All other cases are possible.
$$\begin{align}0&:x(x^2-1)=0, \\2&:x(x^2-2)=0, \\3&:8x^3-6x-1=0.\end{align}$$
The last one was built from
$$\cos3\theta=4\cos^3\theta-3\cos\theta=\cos\frac\pi3$$
so that the roots are
$$\cos\frac\pi9, \cos\frac{7\pi}9, \cos\frac{13\pi}9.$$
Yes, it is possible. Take $p(x)=x^3-3x+1$, for instance. By the rational root theorem, it has no rational root.
To the first one of your queries the answer is - No, it's not possible to construct if you want all coefficients to be rational. As, from Vieta's formula we have sum of roots of a polynomial $f(x)=ax^3+bx^2+cx+d$ equals to $-b/a$, which is rational as you want all $a,b,c,d$ to be integers.
Now,if you want one root to be irrational, you can't get the sum a rational one. As, you will always need the conjugate surd(conjugate of $a+\sqrt{b}$ is $a-\sqrt{b}$, which is irrational) to make the sum a rational one. For any other non-algebraic irrational number like $e$, no matter what you take, you will get the product a irrational number, but from Vieta again product of roots is $-d/a$, a rational number.
For the case with all 3 irrational roots, see here.

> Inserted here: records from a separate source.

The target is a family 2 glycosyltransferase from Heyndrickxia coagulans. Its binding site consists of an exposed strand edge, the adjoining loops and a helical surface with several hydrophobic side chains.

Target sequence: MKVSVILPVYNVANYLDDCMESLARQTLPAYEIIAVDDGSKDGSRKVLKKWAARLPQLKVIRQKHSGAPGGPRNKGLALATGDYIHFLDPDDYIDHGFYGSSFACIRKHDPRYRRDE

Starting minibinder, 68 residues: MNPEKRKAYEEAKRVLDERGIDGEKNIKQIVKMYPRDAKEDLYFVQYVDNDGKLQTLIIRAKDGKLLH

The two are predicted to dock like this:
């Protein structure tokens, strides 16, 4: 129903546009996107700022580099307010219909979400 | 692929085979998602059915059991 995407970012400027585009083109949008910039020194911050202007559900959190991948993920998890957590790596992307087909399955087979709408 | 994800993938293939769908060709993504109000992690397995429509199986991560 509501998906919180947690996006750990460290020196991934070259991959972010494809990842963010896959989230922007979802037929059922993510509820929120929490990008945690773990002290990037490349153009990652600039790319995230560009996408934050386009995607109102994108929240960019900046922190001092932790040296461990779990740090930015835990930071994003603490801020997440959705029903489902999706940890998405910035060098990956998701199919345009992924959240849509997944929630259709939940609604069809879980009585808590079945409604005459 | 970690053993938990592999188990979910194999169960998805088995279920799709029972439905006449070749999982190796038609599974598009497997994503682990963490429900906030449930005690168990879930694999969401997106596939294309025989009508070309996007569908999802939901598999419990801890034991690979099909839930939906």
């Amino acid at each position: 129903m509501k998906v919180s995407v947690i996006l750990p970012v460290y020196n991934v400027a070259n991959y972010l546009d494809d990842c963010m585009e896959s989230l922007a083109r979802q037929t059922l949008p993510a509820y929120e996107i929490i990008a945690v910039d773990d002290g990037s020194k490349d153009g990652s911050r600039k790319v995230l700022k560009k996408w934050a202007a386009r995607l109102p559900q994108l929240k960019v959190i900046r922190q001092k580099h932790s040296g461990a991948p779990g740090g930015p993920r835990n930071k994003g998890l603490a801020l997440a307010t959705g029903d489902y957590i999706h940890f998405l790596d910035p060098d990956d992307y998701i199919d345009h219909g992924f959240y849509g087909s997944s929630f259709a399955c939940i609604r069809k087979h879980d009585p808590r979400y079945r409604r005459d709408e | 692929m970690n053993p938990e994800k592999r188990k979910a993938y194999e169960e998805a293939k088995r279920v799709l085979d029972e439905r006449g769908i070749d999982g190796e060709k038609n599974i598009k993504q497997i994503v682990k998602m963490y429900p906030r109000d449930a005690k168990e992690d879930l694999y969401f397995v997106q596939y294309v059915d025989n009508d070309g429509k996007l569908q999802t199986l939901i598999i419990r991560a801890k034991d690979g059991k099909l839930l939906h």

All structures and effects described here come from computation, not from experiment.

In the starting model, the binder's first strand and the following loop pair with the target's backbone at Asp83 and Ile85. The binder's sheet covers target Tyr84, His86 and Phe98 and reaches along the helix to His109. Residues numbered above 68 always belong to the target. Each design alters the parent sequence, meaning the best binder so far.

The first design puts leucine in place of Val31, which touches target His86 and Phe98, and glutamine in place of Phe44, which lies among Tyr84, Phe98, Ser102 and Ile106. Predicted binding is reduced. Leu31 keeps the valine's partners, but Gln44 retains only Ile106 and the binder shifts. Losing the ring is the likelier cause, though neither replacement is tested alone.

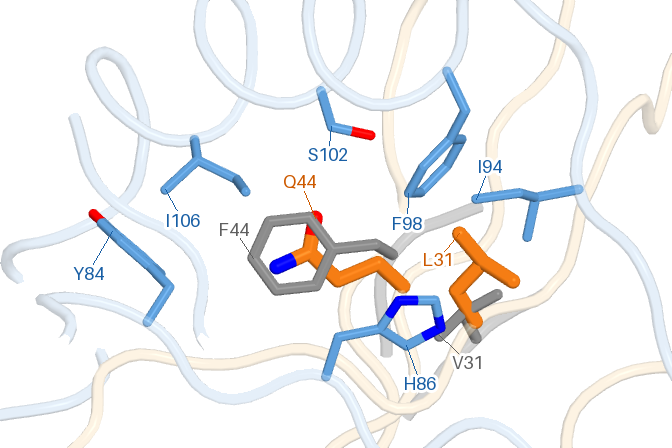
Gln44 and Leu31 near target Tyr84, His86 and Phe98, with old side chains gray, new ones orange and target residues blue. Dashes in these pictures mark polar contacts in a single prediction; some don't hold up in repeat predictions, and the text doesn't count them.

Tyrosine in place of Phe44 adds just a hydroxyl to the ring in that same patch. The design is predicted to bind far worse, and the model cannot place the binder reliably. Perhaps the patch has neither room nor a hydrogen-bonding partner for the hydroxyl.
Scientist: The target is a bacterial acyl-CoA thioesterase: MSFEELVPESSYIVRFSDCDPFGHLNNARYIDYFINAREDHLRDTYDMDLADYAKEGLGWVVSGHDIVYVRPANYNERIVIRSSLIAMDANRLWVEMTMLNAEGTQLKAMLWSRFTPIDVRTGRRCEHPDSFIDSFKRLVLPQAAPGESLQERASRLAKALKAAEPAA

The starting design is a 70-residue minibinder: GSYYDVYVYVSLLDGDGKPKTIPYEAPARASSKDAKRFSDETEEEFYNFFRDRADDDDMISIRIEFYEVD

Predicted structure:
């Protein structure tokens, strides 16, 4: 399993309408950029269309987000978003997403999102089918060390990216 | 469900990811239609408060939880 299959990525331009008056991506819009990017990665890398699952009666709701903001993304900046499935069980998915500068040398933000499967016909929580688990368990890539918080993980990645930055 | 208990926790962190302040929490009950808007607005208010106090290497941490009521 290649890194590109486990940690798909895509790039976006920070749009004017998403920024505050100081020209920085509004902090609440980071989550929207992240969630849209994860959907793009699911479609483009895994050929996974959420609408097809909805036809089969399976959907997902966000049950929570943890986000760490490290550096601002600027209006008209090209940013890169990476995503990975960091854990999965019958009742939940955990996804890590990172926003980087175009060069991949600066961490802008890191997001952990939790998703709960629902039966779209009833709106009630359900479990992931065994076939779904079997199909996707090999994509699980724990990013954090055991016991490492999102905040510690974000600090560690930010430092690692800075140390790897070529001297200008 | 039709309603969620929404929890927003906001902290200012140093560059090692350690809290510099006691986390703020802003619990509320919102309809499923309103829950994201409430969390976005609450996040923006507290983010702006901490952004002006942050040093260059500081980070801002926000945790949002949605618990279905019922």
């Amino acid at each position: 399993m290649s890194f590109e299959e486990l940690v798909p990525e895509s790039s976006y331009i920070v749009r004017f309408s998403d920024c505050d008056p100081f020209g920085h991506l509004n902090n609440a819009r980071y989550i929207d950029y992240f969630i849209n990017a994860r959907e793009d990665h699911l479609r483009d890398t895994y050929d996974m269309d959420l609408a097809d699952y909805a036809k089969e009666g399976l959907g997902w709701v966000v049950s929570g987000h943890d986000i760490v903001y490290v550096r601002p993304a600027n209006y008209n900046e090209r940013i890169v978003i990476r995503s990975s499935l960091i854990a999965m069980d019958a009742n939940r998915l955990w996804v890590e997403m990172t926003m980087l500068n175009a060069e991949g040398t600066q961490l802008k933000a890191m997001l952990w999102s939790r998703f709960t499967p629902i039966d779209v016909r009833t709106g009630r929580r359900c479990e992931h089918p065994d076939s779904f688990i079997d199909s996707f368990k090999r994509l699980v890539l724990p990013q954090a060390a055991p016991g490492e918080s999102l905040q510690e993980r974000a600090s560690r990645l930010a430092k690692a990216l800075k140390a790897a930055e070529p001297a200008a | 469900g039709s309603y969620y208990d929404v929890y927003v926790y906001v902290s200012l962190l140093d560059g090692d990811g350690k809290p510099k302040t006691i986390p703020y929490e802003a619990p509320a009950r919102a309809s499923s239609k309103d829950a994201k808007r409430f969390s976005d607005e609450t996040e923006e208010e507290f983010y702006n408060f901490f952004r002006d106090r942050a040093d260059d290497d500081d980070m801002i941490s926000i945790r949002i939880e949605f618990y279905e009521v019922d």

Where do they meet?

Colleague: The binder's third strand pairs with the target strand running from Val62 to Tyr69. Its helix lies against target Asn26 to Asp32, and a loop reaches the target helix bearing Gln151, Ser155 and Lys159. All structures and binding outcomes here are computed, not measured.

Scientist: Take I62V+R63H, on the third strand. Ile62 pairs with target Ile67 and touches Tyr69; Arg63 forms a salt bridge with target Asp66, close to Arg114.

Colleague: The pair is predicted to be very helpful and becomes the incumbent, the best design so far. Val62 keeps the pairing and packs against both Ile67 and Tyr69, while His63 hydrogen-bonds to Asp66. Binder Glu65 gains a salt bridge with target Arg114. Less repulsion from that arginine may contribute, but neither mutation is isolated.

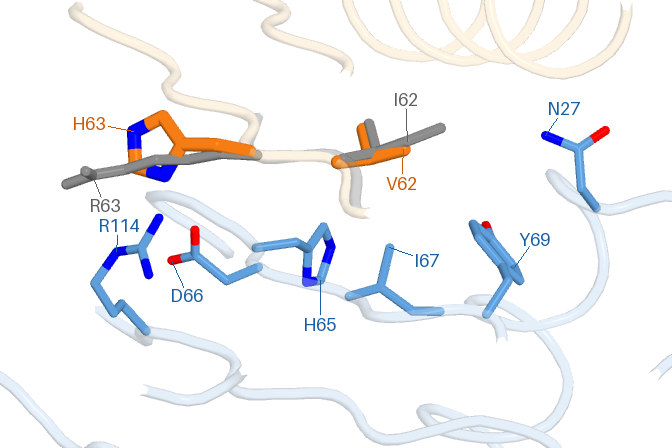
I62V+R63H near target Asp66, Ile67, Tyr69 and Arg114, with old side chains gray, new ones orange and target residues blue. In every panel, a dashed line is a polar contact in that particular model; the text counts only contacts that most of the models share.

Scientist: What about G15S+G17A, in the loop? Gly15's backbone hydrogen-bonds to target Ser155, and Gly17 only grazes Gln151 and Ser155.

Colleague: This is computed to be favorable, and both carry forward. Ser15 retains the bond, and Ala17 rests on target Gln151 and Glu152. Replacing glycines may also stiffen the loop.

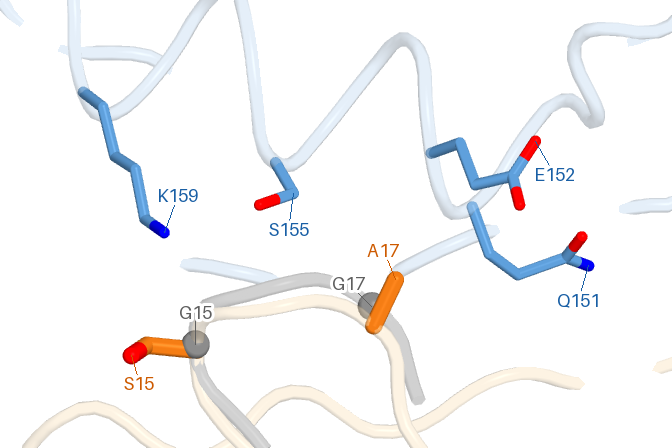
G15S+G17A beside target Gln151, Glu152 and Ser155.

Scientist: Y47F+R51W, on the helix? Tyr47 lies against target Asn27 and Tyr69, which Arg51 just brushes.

Take any second order polynomial with two irrational roots (shouldn't be hard) $q$, and take $$p(x) = (x-1)\cdot q(x)$$
then, clearly, $p$ has one rational root (it's $1$) and two irrational roots (the same as $q$)
However, it is not possible for the polynomial $p$ to have two rational roots $r_1, r_2$ and one irrational one $z$. That would imply that $p=(x-r_1)(x-r_2)(x-z)$, and clearly, the expanding this polynomial shows that the coefficient at $x^2$ is $-z-r_1-r_2$. This number is rational only if $z$ is also rational.